### ABOUT THIS TASK
Answer with a single number: the count of lines below that hold "against".

### DATA
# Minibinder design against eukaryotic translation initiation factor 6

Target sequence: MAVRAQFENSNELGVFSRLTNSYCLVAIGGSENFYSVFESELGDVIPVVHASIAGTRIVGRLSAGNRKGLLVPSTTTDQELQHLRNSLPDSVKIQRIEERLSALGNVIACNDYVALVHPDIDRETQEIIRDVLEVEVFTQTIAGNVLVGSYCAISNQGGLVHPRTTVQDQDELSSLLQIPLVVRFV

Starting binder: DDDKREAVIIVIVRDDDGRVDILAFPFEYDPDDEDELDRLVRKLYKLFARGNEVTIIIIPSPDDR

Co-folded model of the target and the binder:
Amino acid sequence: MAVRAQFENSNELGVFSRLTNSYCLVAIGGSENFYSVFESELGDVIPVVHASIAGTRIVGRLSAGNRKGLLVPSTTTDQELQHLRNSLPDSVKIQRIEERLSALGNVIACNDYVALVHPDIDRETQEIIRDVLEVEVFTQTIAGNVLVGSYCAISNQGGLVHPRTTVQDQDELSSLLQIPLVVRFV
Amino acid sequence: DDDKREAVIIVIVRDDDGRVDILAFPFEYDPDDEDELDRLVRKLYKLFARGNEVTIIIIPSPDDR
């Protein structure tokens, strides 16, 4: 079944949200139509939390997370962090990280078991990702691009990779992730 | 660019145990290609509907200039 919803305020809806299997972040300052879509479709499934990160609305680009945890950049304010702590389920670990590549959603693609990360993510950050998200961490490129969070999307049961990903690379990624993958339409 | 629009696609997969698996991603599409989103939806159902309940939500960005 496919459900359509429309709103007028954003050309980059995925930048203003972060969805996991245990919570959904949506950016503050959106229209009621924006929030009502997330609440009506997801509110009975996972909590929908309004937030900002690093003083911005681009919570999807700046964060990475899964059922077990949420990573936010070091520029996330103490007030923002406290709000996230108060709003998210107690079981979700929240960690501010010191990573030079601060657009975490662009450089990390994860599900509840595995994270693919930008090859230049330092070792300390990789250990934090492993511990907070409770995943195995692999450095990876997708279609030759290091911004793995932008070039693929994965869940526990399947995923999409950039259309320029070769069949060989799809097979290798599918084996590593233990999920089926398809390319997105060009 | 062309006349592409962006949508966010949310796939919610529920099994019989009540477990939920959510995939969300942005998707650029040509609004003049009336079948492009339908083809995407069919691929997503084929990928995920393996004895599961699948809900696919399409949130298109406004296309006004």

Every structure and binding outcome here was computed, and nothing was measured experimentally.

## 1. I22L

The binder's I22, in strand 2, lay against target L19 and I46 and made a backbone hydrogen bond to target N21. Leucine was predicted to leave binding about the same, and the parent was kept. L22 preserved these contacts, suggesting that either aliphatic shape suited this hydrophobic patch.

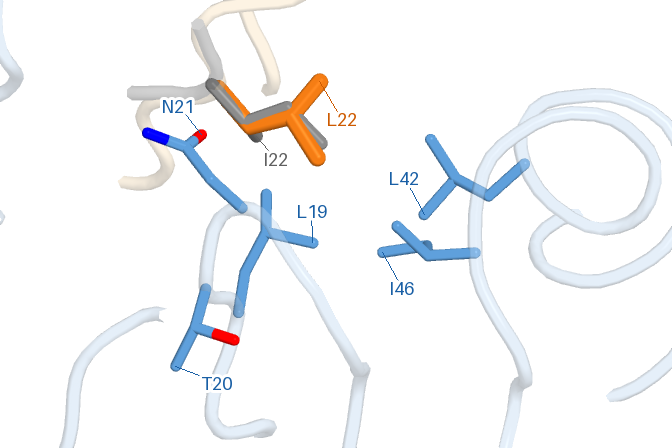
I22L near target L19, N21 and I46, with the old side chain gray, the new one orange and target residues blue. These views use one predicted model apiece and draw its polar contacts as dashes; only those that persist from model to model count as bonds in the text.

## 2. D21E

### ANSWER
2